Why would I prefer not to graduate…

The inevitable is getting closer. What is? Well, real life I’d say. Not that I’ve been living in a fantasy realm with unicorns galloping into the sunset and fountains pouring chocolate but… Hmm chocolate! Sorry, that’s another story. Back to the point: But studying has been sort of a security. There was always a new year ahead of me. There was nowhere else to go and admittedly, I’m too conscientious to get myself kicked out of school… So after every semester there came another. Until now.

Basically, ever since I can remember I’ve been studying. No, seriously. That’s been my whole life. From the age of six up to now… My dad told me once, that I won’t ever have so much time and money that I have now in my study years. At first I had to laugh. I mean, the depths of my purse where quite clearly visible and wow, managing uni, a part-time job, meeting friends, and tiding up your room from time to time was challenging enough already. Surely he must have been kidding. However, with hindsight I realised how right he was. Arranging things with working people or kids-raising people is damn difficult! They were lucky enough that I could always adjust my “full” timetable to theirs…And imagine when you yourself are actually working! Phew…

Student life is the best as they say. And often you realise only when it’s over. I can claim that I’m aware of it already. Maybe that’s why I dread the change that’s approaching. It takes a lot more responsibility and a quite different time management. Not that I would be the type to avoid responsibility but I just don’t feel ready to be a “proper adult” yet. Bye bye getting up at 11 a.m. during the week. Bye procrastination and staying up late. I don’t know what else I’ll have to say farewell to.

Surely I don’t want to go around moaning that graduating and getting a job is the end of the world. And undoubtedly, it’s going to bring many advantages, new opportunities and acquaintances. But right now it’s seems freaking scary to me. And to all of you feeling the same, I just want you to know, that you are not alone! Even if everybody around you looks like they’ve got it all figured out. Well, they don’t. Or if they truly have, then you can still look at me and comfort yourselves.

I’ve got the feeling that every day new questions emerge in my mind. Okay, what job do you actually want?

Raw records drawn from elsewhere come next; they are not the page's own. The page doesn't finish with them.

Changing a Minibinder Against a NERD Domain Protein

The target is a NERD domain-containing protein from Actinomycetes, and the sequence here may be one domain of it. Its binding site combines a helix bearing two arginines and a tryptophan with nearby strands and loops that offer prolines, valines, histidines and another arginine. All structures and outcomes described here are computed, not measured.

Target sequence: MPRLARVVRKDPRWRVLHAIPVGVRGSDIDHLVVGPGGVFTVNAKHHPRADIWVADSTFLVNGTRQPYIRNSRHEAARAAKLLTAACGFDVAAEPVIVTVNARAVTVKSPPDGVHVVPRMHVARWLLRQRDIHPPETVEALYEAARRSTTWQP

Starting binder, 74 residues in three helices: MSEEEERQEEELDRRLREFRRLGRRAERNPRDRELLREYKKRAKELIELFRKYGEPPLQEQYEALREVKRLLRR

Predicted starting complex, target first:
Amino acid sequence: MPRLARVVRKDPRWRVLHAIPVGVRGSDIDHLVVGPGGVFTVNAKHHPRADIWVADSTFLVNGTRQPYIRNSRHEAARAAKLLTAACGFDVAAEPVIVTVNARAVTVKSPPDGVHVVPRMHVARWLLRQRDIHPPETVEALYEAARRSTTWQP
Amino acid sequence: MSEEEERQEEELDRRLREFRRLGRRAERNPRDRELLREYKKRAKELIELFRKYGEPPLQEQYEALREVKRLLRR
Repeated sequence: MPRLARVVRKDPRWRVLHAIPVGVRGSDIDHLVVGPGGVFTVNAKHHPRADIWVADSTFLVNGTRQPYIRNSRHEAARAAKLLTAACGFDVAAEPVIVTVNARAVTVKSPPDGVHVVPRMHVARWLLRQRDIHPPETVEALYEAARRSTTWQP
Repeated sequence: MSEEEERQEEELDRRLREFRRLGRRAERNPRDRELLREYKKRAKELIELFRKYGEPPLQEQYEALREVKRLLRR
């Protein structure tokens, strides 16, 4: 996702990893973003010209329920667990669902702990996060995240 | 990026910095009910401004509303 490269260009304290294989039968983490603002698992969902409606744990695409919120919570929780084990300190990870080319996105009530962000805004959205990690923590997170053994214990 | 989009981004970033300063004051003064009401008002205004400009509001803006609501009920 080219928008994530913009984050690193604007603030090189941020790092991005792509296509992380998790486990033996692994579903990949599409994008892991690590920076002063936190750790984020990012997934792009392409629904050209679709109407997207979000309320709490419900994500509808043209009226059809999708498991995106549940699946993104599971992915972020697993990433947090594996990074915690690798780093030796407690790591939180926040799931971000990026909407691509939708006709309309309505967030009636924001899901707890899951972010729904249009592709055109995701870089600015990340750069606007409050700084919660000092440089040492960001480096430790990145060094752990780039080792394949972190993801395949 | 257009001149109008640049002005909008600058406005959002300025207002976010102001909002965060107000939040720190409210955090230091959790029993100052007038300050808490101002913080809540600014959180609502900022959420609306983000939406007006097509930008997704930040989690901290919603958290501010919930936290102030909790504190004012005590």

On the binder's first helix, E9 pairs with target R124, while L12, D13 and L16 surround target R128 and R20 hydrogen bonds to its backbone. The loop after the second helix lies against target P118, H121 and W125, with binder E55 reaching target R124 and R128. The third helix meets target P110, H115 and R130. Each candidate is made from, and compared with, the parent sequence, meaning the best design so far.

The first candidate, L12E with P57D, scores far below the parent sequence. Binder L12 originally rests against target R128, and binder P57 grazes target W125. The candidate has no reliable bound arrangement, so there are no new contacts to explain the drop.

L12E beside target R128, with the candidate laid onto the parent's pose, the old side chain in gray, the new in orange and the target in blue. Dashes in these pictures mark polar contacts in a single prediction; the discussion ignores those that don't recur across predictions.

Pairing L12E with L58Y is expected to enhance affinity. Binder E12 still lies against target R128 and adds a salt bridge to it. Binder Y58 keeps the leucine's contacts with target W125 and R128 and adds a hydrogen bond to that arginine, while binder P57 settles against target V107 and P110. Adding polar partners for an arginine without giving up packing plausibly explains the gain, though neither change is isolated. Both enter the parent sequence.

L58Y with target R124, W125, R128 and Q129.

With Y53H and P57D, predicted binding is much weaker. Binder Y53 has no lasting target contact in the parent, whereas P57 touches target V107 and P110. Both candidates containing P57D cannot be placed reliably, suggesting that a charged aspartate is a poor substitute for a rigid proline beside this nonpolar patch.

What are you supposed to do right after graduating? Which offices do you have to visit? And later… what about your friends? Will they still have time to meet up and have fun? Will they stay in the same city or even country?

To conclude on a more positive note I’d like to say that we all have our fears and it’s completely okay for we are just human. As everything unknown I had to face, I’ll have to confront this new period of my life as well. From experience I know that it all comes gradually. It won’t be a giant wave that sweeps everything away and leaves only chaos. Step by step it’ll fall into place. And it’ll be fine, right? Right.